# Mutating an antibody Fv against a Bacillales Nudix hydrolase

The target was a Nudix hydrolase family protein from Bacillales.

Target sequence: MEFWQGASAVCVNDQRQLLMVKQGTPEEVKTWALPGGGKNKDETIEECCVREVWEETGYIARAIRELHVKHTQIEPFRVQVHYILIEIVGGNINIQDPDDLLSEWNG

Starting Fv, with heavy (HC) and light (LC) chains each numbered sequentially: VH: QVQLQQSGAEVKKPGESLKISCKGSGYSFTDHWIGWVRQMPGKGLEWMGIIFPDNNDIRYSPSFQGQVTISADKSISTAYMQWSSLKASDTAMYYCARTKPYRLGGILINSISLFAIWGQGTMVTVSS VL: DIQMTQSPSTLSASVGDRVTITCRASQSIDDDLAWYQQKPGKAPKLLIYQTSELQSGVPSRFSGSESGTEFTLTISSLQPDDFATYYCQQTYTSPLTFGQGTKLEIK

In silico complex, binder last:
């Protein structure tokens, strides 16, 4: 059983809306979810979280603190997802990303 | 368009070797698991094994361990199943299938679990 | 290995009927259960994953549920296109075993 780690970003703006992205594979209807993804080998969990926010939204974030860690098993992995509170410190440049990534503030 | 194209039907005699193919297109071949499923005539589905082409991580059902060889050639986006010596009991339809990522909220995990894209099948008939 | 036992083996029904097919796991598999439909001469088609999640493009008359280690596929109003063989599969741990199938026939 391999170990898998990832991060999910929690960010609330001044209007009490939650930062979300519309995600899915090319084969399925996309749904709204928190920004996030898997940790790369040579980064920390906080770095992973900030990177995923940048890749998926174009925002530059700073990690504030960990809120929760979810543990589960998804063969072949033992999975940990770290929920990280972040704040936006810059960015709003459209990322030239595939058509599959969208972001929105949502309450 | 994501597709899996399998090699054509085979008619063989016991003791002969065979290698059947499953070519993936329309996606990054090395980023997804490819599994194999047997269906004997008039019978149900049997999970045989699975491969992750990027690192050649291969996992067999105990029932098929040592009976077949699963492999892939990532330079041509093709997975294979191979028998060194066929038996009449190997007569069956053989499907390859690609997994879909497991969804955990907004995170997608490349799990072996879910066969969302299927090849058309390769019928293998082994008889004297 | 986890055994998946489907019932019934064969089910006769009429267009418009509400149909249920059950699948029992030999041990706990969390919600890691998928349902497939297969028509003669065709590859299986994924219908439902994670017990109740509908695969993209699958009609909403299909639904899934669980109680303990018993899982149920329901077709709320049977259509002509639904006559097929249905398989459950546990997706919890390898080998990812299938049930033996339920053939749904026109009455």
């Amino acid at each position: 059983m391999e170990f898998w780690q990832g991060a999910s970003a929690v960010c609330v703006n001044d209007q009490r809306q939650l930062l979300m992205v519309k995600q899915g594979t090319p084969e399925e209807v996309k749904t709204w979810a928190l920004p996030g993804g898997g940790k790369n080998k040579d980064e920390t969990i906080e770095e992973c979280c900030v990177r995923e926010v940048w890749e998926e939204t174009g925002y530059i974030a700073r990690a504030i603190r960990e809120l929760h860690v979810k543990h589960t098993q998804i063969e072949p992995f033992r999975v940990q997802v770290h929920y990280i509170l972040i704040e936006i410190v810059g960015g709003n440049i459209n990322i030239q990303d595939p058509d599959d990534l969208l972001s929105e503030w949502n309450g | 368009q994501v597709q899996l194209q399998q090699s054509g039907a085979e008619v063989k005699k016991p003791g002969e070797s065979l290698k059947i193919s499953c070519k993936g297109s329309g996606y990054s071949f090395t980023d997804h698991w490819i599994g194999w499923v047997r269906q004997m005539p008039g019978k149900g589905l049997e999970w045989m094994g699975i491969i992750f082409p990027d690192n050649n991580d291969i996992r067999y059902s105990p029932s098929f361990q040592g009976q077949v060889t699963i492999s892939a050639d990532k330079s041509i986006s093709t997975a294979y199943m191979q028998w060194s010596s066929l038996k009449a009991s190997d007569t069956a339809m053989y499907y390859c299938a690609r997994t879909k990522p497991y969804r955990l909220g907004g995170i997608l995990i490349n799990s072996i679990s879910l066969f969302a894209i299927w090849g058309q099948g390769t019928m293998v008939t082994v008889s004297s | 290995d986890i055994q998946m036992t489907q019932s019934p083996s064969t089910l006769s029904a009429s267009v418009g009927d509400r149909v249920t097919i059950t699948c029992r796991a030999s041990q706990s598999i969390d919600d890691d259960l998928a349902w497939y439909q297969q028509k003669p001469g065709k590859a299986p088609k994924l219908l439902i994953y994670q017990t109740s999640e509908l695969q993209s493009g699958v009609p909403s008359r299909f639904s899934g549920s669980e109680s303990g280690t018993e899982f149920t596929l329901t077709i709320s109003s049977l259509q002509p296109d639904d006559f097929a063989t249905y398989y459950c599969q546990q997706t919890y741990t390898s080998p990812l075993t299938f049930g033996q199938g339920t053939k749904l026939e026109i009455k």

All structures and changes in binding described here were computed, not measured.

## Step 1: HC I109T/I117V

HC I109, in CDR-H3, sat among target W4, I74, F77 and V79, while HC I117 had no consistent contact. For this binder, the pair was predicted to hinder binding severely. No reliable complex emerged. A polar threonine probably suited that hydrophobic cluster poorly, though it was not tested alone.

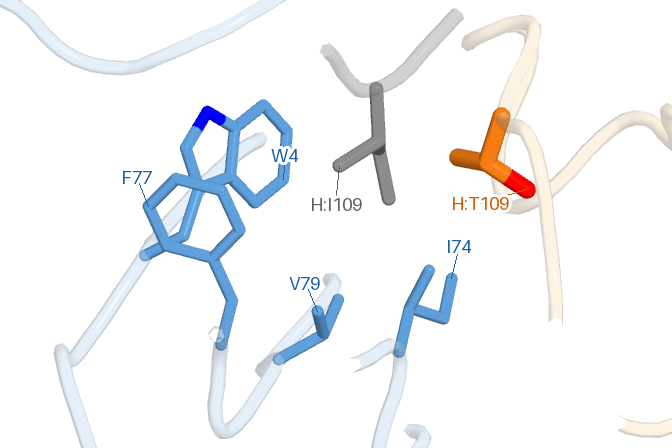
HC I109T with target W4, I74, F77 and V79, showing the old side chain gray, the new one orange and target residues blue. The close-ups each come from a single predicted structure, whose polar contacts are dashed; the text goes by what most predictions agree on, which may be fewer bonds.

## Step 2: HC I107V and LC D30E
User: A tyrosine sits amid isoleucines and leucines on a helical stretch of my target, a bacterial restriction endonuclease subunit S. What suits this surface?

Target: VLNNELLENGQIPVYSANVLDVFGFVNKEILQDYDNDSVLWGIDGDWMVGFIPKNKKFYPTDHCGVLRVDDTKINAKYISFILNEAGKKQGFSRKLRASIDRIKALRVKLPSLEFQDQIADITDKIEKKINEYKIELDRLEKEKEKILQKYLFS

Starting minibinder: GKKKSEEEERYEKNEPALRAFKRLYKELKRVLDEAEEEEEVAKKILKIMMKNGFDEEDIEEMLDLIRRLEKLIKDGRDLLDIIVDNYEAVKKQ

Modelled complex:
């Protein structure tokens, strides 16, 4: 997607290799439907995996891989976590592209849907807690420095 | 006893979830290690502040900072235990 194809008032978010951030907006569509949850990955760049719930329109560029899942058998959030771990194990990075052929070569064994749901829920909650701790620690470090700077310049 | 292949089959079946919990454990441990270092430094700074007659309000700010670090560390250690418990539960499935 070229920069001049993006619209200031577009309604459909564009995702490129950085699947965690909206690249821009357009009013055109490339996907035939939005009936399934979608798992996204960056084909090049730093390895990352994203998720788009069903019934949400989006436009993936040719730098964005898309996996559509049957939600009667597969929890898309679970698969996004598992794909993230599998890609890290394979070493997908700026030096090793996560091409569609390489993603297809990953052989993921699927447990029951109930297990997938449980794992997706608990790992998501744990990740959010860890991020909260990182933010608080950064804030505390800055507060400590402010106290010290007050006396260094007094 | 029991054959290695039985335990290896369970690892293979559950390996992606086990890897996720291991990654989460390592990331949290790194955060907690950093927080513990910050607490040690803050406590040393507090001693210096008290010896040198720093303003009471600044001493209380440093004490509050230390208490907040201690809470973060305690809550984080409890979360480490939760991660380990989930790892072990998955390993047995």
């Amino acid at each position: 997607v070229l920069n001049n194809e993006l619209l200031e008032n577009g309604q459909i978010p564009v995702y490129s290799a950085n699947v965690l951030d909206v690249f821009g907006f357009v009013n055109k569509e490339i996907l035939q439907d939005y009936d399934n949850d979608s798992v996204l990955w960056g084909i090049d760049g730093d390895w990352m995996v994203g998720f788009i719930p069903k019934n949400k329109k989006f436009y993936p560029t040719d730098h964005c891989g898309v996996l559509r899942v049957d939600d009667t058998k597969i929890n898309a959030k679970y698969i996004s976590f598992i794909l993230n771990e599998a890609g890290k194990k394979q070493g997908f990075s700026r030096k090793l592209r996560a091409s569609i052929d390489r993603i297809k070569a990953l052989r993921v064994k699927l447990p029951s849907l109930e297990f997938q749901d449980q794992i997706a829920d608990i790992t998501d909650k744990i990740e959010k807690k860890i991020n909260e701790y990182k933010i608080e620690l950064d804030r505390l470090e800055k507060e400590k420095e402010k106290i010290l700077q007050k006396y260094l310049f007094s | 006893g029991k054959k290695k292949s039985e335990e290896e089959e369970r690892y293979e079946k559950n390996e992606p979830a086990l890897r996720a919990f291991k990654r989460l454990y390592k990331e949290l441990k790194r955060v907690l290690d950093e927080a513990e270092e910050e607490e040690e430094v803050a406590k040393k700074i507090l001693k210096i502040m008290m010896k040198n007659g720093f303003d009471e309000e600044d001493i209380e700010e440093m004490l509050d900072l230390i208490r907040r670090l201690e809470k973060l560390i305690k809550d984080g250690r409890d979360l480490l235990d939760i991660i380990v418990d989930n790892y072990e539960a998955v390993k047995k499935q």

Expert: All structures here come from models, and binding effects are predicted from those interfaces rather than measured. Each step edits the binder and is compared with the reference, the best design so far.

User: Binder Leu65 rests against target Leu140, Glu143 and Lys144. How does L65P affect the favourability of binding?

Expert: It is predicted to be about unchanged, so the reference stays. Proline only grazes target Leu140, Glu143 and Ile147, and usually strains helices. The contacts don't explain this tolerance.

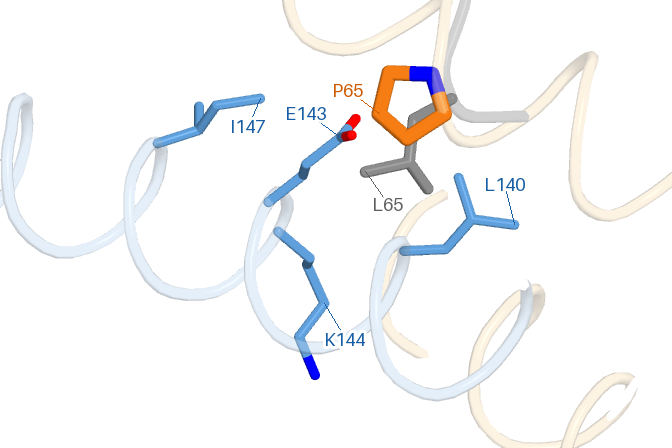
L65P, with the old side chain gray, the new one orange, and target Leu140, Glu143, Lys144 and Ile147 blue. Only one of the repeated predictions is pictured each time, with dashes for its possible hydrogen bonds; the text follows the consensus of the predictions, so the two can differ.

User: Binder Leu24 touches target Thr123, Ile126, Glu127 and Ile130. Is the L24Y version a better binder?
.....
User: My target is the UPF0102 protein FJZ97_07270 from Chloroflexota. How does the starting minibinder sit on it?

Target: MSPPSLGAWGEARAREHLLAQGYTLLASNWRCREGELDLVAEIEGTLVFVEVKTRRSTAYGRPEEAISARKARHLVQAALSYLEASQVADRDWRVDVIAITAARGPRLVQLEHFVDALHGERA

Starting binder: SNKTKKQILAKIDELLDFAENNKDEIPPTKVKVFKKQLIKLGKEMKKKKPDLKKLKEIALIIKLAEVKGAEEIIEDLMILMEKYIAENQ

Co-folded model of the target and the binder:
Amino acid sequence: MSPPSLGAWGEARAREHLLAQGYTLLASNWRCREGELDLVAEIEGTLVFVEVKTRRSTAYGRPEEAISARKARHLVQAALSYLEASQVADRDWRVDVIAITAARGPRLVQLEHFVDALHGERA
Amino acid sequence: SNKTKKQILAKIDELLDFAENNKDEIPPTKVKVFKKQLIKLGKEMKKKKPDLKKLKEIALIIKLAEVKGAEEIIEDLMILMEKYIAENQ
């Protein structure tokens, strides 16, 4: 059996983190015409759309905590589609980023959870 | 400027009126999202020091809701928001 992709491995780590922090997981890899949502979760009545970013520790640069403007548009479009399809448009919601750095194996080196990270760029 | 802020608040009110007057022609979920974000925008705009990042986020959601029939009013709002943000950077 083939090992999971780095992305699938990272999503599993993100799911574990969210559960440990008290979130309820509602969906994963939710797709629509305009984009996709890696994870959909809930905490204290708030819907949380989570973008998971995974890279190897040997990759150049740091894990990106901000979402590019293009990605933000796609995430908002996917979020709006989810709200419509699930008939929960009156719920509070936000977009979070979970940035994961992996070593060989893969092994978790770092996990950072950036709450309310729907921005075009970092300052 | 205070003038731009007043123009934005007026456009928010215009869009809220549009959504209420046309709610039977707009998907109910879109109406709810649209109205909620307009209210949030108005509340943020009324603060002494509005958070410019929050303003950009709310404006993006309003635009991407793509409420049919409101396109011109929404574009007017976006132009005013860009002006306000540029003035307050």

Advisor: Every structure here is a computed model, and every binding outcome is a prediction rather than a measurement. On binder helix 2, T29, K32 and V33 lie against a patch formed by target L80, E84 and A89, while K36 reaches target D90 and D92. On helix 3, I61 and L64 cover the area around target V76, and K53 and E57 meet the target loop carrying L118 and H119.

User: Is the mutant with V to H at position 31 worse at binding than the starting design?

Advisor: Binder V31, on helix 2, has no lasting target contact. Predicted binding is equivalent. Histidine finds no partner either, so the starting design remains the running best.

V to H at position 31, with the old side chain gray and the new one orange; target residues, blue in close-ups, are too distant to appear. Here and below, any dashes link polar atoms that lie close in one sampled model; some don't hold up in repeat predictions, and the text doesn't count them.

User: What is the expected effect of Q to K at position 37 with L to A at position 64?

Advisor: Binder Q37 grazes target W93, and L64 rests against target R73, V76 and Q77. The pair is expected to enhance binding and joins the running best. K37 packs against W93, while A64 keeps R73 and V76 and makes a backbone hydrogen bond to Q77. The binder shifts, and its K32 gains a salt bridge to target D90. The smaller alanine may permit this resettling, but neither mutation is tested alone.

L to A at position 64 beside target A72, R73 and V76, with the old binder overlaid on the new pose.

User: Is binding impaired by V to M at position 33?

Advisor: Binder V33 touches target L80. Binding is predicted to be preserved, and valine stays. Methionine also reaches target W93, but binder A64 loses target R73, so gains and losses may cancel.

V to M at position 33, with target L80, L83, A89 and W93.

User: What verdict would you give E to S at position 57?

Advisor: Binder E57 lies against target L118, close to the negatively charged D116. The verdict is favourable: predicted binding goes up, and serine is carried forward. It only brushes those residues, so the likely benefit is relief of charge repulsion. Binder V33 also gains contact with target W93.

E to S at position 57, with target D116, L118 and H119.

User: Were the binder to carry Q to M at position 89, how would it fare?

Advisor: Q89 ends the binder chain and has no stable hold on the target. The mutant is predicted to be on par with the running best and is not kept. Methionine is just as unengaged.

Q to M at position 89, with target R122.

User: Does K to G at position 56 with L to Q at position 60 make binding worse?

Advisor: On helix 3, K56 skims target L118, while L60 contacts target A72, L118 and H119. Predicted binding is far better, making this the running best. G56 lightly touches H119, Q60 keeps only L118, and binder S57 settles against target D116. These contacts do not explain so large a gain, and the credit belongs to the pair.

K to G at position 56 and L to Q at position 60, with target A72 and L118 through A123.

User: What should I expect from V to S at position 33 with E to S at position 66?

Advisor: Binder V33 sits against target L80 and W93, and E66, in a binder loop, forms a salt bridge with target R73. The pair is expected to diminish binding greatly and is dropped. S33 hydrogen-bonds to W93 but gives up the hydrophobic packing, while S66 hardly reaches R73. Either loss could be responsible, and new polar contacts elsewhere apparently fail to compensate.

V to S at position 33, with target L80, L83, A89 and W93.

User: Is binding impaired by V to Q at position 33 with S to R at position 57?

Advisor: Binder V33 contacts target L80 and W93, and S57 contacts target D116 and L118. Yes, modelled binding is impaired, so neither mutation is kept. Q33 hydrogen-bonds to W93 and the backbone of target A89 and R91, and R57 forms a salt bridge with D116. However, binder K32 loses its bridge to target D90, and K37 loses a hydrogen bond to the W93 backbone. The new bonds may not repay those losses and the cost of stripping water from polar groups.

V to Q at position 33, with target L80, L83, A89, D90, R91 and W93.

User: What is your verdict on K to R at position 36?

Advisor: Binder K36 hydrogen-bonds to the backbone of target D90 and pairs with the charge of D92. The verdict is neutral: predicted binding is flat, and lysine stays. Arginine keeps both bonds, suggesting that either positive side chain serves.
.....
Write down, word for word, the lines above from the one containing "# Mutating an" through the one containing "In silico complex, binder", both ends included.

# Mutating an antibody Fv against a Bacillales Nudix hydrolase

The target was a Nudix hydrolase family protein from Bacillales.

Target sequence: MEFWQGASAVCVNDQRQLLMVKQGTPEEVKTWALPGGGKNKDETIEECCVREVWEETGYIARAIRELHVKHTQIEPFRVQVHYILIEIVGGNINIQDPDDLLSEWNG

Starting Fv, with heavy (HC) and light (LC) chains each numbered sequentially: VH: QVQLQQSGAEVKKPGESLKISCKGSGYSFTDHWIGWVRQMPGKGLEWMGIIFPDNNDIRYSPSFQGQVTISADKSISTAYMQWSSLKASDTAMYYCARTKPYRLGGILINSISLFAIWGQGTMVTVSS VL: DIQMTQSPSTLSASVGDRVTITCRASQSIDDDLAWYQQKPGKAPKLLIYQTSELQSGVPSRFSGSESGTEFTLTISSLQPDDFATYYCQQTYTSPLTFGQGTKLEIK

In silico complex, binder last:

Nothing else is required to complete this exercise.